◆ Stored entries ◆
######
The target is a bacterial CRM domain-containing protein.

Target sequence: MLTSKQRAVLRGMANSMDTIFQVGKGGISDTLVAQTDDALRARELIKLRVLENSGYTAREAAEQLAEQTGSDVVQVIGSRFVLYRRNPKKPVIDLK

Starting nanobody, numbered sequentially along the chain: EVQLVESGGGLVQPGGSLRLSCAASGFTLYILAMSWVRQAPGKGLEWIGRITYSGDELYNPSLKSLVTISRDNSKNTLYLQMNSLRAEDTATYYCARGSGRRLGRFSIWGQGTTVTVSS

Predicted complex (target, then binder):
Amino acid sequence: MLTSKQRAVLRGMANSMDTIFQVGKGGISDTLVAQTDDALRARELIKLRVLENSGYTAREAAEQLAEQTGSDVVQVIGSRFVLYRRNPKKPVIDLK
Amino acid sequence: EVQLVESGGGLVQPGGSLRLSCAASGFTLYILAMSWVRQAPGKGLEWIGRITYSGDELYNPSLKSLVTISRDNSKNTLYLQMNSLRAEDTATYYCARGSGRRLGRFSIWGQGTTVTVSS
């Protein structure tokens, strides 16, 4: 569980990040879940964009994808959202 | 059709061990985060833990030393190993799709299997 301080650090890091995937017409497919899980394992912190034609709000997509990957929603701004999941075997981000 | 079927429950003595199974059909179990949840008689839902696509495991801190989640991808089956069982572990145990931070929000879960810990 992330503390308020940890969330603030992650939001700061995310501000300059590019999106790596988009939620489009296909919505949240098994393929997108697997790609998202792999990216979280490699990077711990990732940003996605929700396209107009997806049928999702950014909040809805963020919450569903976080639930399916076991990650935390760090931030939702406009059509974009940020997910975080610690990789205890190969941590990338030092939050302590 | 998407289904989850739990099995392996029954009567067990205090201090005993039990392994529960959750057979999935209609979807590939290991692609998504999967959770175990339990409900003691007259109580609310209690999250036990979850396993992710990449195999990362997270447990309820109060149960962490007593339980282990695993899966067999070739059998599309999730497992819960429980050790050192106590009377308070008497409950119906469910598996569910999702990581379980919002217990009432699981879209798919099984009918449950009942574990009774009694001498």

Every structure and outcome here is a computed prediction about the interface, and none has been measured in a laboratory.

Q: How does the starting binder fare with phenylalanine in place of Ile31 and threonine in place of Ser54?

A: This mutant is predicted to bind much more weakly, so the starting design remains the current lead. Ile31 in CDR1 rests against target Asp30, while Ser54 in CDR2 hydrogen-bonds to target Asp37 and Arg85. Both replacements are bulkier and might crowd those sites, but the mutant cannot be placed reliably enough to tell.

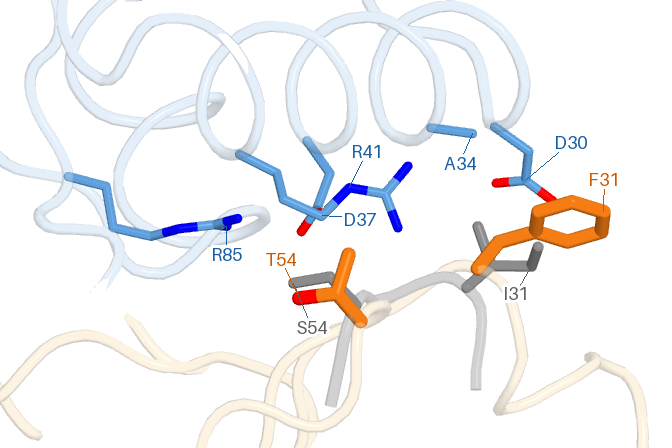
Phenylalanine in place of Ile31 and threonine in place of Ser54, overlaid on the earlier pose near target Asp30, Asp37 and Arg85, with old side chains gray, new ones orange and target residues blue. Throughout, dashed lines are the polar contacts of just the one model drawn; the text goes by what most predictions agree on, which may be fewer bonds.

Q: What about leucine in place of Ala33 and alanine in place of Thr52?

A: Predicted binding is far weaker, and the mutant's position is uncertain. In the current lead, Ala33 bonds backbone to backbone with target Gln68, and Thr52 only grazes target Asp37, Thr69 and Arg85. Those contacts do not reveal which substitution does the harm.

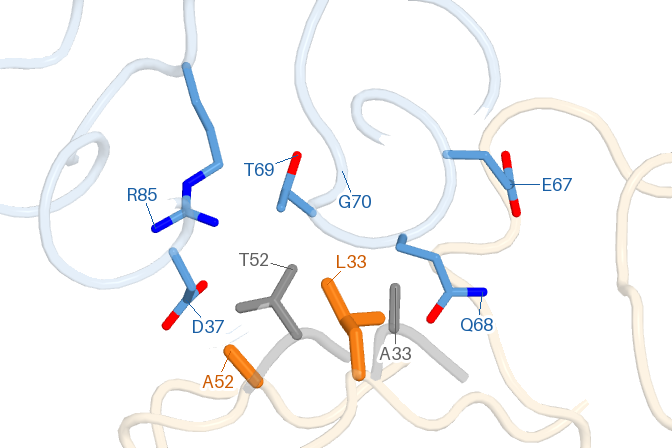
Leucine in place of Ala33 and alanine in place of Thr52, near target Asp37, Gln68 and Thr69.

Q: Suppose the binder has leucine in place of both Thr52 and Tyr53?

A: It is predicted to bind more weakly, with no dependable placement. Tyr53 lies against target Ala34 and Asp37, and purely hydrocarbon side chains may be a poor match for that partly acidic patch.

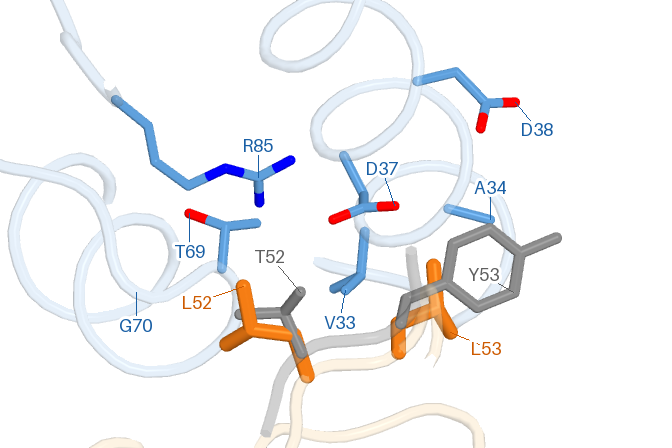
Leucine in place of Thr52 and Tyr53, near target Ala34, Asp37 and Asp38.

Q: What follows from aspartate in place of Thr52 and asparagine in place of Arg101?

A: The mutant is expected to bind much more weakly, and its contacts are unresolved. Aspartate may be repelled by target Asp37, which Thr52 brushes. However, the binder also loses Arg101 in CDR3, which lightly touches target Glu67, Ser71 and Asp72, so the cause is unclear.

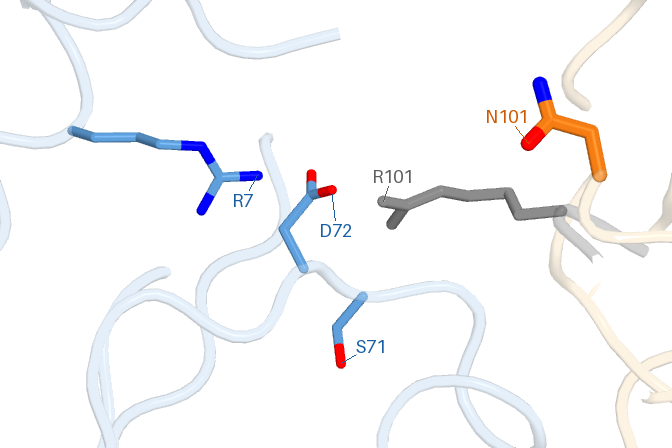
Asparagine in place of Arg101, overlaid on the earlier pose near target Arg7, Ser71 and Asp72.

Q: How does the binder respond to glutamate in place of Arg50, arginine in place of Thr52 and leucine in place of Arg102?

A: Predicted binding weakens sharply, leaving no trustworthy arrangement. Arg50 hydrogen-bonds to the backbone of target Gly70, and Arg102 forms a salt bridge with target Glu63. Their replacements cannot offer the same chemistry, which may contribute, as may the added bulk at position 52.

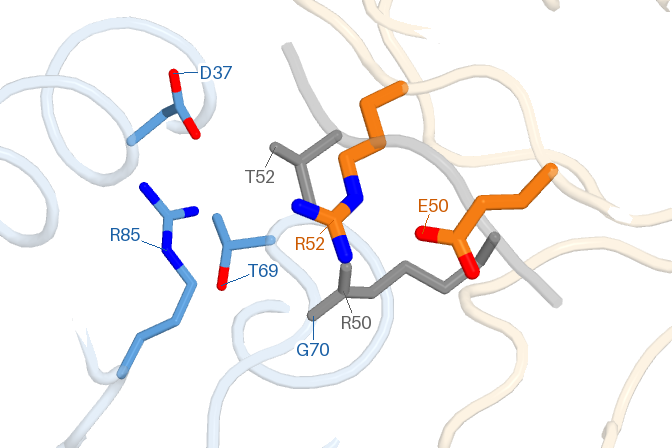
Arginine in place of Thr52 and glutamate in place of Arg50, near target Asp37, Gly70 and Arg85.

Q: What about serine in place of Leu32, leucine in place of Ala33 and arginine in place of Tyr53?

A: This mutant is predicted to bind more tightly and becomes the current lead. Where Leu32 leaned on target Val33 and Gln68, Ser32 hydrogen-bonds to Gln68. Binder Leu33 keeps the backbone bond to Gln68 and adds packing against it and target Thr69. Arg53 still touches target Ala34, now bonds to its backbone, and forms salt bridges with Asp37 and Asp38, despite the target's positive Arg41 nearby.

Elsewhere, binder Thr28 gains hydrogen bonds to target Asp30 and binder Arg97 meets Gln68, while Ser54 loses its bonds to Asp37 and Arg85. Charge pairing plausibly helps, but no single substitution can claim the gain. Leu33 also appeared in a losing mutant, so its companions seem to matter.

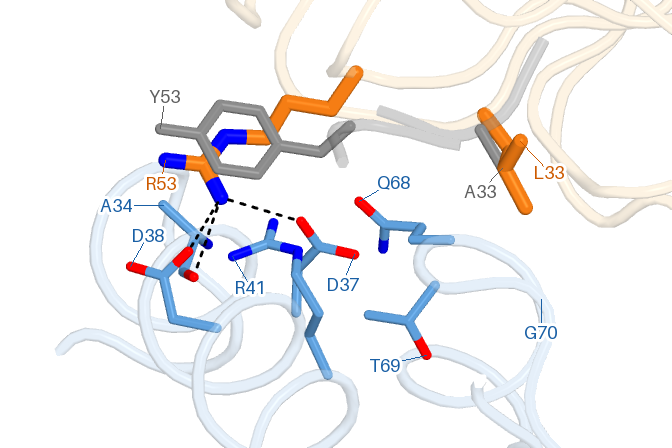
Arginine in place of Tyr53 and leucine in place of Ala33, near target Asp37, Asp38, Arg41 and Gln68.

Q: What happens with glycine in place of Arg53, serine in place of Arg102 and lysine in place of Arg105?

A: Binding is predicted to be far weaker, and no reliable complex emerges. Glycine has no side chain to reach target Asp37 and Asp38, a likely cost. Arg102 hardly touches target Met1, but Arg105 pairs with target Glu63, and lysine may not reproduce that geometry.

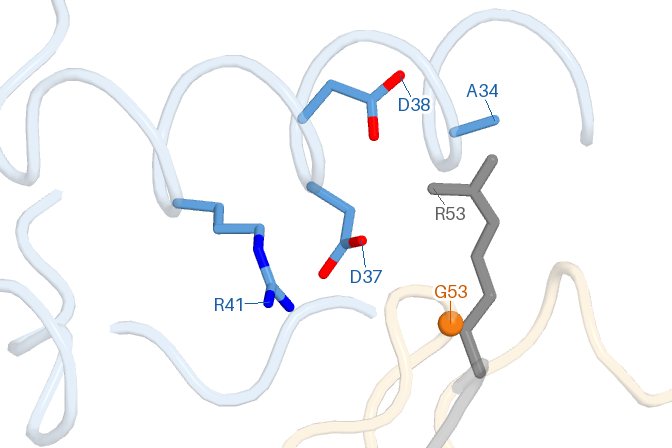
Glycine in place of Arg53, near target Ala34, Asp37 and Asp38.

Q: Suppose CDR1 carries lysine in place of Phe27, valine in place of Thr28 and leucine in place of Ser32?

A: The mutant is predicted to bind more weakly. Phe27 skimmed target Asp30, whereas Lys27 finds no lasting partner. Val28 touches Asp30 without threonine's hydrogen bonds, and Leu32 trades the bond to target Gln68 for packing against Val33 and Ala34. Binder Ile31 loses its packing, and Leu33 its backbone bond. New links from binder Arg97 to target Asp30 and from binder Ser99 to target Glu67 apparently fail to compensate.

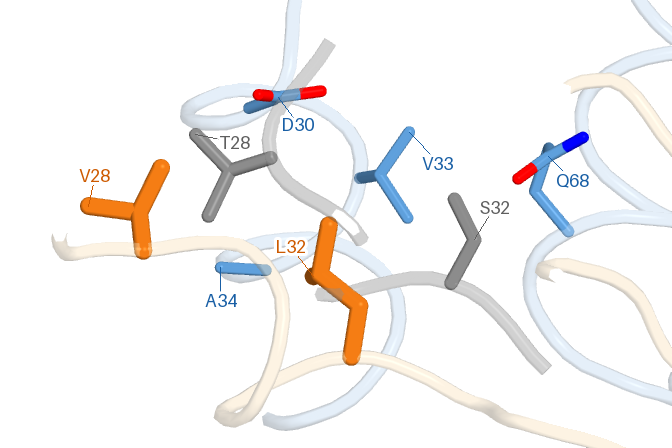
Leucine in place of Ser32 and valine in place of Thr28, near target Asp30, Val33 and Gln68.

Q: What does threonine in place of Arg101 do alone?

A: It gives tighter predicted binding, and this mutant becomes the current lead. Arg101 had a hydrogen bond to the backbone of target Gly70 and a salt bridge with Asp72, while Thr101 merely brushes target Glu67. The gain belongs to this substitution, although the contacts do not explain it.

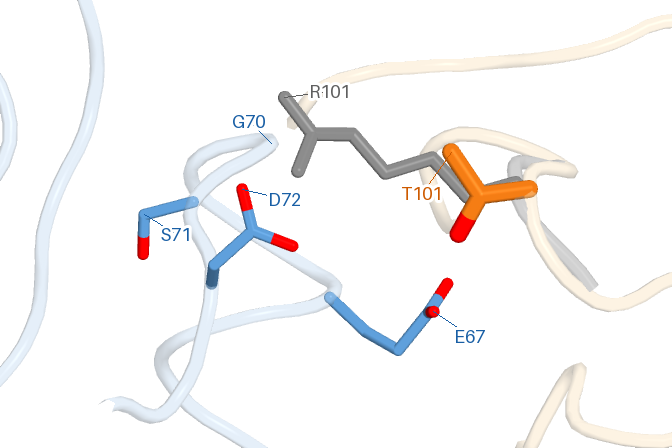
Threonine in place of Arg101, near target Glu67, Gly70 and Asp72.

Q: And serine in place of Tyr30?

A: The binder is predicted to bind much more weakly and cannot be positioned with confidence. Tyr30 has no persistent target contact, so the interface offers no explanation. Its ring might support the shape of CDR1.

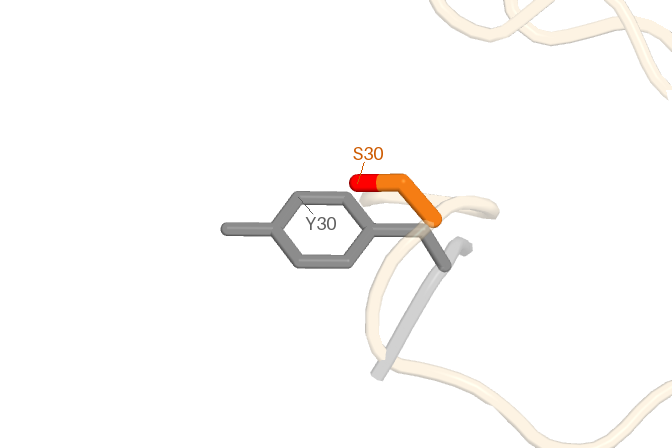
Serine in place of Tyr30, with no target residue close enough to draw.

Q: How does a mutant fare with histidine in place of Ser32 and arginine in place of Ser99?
######
◆ WHAT THE EXERCISE ASKS ◆
In the records above, find each line that holds the word "EVQLVESGGGLVQPGGSLRLSCAASGFTLYILAMSWVRQAPGKGLEWIGRITYSGDELYNPSLKSLVTISRDNSKNTLYLQMNSLRAEDTATYYCARGSGRRLGRFSIWGQGTTVTVSS"; copy all such lines.

◆ ANSWER BOX ◆
Starting nanobody, numbered sequentially along the chain: EVQLVESGGGLVQPGGSLRLSCAASGFTLYILAMSWVRQAPGKGLEWIGRITYSGDELYNPSLKSLVTISRDNSKNTLYLQMNSLRAEDTATYYCARGSGRRLGRFSIWGQGTTVTVSS
Amino acid sequence: EVQLVESGGGLVQPGGSLRLSCAASGFTLYILAMSWVRQAPGKGLEWIGRITYSGDELYNPSLKSLVTISRDNSKNTLYLQMNSLRAEDTATYYCARGSGRRLGRFSIWGQGTTVTVSS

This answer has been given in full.